In the morning I called Jane, the vet who was looking after her at the time. She came over about eleven o’clock in the morning and we carried Majara downstairs to the kitchen, and put her on her favourite blanket. I gave her a treat and she tried valiantly to eat it, but little bits of the cookie fell out of her mouth onto the floor. She was tired. She had stopped fighting. She was ready to go, and I needed to give her the gift of my help, as a last act of kindness.

Jane prepared the syringes and gave Majara the first injection which simply relaxed her body. I lay down on the floor beside her. She looked in my eyes, stretched out her soft nose and licked my hand. I looked up at Jane and nodded. I hugged Majara close to me, my ear against her side. I could hear her heart beating its strong, steady rhythm. As the second injection took effect, her heart beat slowed and finally gave a soft flutter. She sighed and her heart stopped. I held her warm body as her life slipped silently away. Sharing the surrender of her soul remains one of the most sacred moments of my life. I had Majara cremated and her ashes are with me. Her short time on earth was a gift to me, and I owed it to her to have her final resting place one of dignity.

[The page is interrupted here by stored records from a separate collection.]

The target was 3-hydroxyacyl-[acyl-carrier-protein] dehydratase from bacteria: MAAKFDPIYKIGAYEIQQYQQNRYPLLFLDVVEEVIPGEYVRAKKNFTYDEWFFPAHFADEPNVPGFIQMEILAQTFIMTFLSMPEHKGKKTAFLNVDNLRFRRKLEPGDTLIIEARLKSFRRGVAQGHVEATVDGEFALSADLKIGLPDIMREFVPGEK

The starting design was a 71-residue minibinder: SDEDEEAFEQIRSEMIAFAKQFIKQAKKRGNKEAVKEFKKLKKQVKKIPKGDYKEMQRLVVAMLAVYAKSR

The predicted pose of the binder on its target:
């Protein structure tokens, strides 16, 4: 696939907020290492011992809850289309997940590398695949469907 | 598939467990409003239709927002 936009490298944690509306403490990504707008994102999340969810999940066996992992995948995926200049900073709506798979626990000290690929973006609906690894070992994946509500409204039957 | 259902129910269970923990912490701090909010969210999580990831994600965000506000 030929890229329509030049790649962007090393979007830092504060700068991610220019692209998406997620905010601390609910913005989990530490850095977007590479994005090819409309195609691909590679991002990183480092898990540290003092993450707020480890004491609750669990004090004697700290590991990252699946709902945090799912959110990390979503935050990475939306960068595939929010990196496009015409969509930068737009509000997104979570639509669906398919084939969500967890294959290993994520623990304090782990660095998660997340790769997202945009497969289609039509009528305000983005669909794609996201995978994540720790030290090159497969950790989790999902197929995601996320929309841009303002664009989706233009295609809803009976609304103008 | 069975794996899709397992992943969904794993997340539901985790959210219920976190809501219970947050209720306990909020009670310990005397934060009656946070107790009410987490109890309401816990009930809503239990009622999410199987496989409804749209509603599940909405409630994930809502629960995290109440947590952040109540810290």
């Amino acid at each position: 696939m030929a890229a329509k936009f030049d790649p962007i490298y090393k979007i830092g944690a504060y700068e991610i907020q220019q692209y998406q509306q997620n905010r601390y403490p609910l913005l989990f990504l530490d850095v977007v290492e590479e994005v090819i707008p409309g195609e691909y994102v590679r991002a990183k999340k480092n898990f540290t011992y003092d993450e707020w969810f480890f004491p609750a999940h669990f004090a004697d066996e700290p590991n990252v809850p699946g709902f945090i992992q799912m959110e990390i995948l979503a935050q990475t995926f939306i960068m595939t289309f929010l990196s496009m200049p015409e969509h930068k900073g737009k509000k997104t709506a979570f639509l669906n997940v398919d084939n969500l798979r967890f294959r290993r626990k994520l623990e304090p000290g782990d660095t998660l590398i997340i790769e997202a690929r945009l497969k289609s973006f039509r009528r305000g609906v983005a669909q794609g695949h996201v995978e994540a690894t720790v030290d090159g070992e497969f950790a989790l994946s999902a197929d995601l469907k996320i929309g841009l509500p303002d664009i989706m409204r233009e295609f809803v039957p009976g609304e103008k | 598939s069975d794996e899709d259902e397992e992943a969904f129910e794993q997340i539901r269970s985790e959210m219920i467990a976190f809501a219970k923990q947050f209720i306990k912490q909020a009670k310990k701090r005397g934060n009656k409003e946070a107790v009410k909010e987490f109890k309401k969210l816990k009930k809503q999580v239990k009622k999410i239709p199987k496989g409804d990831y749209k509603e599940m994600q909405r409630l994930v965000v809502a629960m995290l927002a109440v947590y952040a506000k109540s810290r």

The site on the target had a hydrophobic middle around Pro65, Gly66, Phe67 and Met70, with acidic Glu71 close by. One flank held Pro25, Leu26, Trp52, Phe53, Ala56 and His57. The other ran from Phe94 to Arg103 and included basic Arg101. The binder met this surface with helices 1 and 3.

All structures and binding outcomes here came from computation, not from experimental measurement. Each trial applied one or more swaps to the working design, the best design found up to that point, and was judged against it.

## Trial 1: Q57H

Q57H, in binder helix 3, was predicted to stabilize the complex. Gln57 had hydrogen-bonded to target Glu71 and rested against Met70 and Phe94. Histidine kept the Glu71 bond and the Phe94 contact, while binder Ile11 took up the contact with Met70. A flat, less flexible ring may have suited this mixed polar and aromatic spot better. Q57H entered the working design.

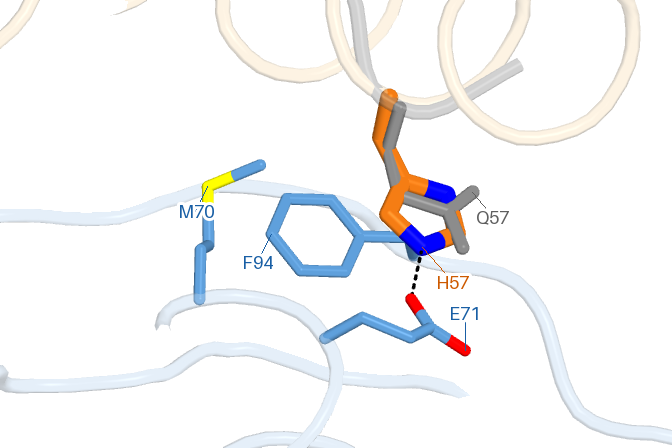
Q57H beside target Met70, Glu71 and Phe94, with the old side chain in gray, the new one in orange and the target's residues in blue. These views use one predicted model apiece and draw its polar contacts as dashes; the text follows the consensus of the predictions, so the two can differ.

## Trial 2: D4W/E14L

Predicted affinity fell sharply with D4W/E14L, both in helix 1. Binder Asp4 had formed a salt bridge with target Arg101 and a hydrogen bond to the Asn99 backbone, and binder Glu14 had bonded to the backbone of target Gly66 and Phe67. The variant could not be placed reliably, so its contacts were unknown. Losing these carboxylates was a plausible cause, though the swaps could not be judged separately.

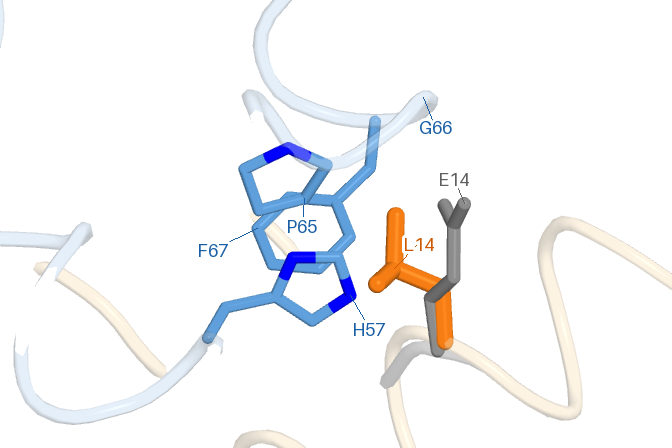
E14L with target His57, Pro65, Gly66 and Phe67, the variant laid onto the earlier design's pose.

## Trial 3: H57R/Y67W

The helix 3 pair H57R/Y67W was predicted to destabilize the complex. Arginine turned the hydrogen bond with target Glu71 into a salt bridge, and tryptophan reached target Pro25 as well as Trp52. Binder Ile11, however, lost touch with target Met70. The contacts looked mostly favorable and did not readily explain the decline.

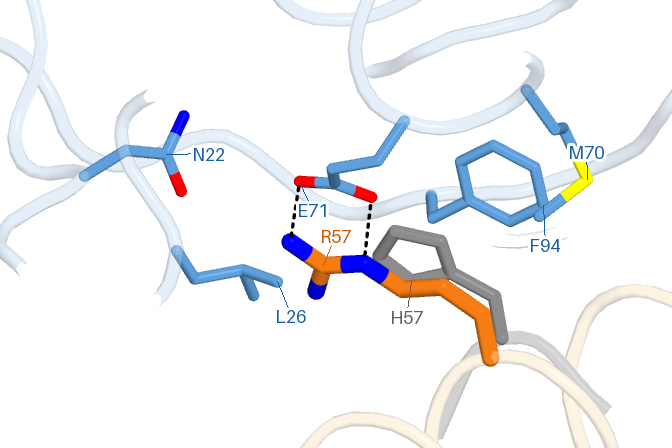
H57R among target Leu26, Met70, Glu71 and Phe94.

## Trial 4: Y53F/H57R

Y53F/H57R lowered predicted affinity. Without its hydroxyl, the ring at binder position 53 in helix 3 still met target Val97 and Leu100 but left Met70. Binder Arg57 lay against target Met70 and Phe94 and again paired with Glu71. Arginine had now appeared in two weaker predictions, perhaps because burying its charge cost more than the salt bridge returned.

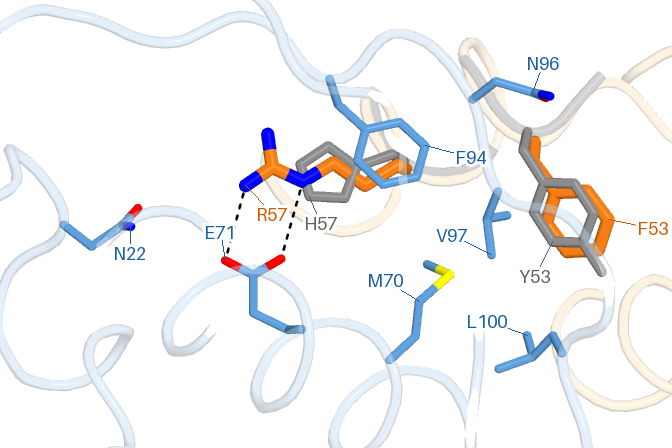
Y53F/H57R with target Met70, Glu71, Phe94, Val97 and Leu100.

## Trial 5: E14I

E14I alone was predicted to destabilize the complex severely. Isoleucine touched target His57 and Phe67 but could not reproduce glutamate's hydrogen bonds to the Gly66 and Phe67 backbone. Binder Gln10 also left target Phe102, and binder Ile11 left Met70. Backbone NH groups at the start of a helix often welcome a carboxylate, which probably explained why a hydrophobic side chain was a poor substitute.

A year later I got Boadicea, a plucky British Bull Terrier puppy. She quickly became known as Boadi, and she graced my life for fourteen years as a loving and loyal companion. I lost her to liver disease in 1999, and I was with her when she drew her last breath. Animals know when they are going to die. Some primal instinct tells them. Boadi, like Majara licked my hand, just before she died, as if to tell me it was alright to let her go and that saying good-bye was okay.  Her last loving touch. Boadi’s ashes came home a week afer she died, and when I’m cremated I’ll have my ashes scattered to the four winds along with those of my precious dogs.

BRITISH BULL TERRIER

Pets give us their unconditional devotion, loyalty, strength, love and friendship. On occasion they give their lives for us. We owe it to them to be with them when they die and to ensure that their passing from us happens with kindness and dignity. Don’t think of yourself when it’s time to let a pet go, think of them. Never leave them with a stranger in a sterile examination room while you rush out in tears. They understand sadness and fear too, so stay with them. It will make you a better person and I’m convinced that one of the questions God will ask you when you arrive at The Pearly Gates will be – “were you kind to animals”  …

I know that I will walk this path again with my current pets – saying good-bye – and as their caretaker and friend, I will be honoured to play my part.